_Data in this exercise_.
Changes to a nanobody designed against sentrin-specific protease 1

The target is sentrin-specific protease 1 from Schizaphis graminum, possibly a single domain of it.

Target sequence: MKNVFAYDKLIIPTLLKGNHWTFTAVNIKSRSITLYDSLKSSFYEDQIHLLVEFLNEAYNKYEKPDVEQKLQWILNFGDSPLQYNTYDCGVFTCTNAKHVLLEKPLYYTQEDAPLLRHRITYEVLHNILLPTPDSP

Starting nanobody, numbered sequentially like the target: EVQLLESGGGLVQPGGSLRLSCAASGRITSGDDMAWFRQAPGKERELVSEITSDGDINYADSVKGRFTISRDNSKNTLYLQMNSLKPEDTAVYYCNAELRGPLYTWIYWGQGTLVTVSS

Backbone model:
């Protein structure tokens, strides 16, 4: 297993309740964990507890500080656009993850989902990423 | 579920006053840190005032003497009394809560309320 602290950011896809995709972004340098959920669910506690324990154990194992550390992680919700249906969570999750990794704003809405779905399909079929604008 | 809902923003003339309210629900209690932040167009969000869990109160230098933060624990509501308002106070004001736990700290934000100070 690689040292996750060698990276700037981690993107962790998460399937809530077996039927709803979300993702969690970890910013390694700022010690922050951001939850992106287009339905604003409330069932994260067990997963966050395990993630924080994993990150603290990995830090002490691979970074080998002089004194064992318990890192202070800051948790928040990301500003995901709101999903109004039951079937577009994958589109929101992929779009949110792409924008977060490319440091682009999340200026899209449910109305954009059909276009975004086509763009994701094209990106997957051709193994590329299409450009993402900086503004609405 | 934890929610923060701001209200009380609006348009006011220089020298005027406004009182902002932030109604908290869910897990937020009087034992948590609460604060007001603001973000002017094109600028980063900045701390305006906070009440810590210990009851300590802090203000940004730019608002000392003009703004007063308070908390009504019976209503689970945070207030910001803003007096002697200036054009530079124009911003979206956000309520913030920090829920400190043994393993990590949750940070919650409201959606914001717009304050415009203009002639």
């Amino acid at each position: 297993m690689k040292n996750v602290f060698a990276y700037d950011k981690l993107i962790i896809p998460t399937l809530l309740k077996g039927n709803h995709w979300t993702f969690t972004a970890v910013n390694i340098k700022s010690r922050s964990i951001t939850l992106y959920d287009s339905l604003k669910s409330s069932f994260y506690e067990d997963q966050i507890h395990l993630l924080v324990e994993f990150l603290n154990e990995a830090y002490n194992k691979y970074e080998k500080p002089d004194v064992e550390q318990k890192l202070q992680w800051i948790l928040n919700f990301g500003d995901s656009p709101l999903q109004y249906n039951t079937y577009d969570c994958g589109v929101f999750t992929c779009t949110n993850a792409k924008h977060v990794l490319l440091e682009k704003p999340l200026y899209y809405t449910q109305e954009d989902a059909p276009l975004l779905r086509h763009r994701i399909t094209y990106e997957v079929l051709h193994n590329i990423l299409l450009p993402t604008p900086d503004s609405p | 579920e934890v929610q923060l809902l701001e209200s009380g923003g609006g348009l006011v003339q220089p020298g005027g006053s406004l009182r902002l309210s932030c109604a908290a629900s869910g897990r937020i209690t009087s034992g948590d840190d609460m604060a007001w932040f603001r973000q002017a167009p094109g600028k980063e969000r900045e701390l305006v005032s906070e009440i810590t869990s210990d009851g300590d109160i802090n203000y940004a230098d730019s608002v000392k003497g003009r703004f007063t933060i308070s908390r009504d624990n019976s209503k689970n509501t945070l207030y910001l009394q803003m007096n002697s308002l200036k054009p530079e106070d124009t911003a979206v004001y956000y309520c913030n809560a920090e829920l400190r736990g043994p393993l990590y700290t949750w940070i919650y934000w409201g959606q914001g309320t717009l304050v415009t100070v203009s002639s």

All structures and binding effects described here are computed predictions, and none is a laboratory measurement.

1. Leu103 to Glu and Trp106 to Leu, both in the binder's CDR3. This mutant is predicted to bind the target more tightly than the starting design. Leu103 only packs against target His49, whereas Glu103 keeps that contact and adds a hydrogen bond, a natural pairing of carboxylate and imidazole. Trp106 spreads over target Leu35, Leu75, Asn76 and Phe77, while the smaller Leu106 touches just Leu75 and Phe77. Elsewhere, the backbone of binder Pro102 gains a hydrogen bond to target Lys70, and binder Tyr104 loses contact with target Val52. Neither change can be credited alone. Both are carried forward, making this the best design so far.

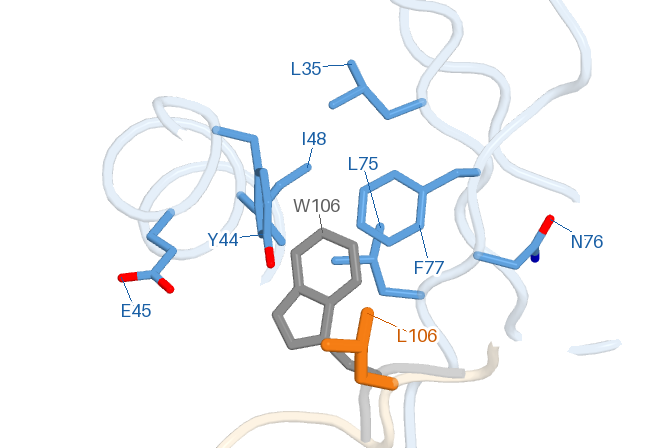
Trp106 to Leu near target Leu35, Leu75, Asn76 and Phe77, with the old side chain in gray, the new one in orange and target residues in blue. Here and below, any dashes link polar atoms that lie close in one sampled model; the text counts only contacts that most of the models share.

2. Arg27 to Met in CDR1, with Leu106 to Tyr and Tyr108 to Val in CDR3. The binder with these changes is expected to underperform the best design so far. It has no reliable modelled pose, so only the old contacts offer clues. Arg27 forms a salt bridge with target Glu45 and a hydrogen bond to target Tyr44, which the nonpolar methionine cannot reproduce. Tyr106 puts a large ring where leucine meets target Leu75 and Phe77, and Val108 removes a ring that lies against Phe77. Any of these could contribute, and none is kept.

_Work task_.
Leaving all pictures aside, print exactly the lines from the one that contains "All structures and" through the last line of the data above, inclusive.

_The completed task_.
All structures and binding effects described here are computed predictions, and none is a laboratory measurement.

1. Leu103 to Glu and Trp106 to Leu, both in the binder's CDR3. This mutant is predicted to bind the target more tightly than the starting design. Leu103 only packs against target His49, whereas Glu103 keeps that contact and adds a hydrogen bond, a natural pairing of carboxylate and imidazole. Trp106 spreads over target Leu35, Leu75, Asn76 and Phe77, while the smaller Leu106 touches just Leu75 and Phe77. Elsewhere, the backbone of binder Pro102 gains a hydrogen bond to target Lys70, and binder Tyr104 loses contact with target Val52. Neither change can be credited alone. Both are carried forward, making this the best design so far.

Trp106 to Leu near target Leu35, Leu75, Asn76 and Phe77, with the old side chain in gray, the new one in orange and target residues in blue. Here and below, any dashes link polar atoms that lie close in one sampled model; the text counts only contacts that most of the models share.

2. Arg27 to Met in CDR1, with Leu106 to Tyr and Tyr108 to Val in CDR3. The binder with these changes is expected to underperform the best design so far. It has no reliable modelled pose, so only the old contacts offer clues. Arg27 forms a salt bridge with target Glu45 and a hydrogen bond to target Tyr44, which the nonpolar methionine cannot reproduce. Tyr106 puts a large ring where leucine meets target Leu75 and Phe77, and Val108 removes a ring that lies against Phe77. Any of these could contribute, and none is kept.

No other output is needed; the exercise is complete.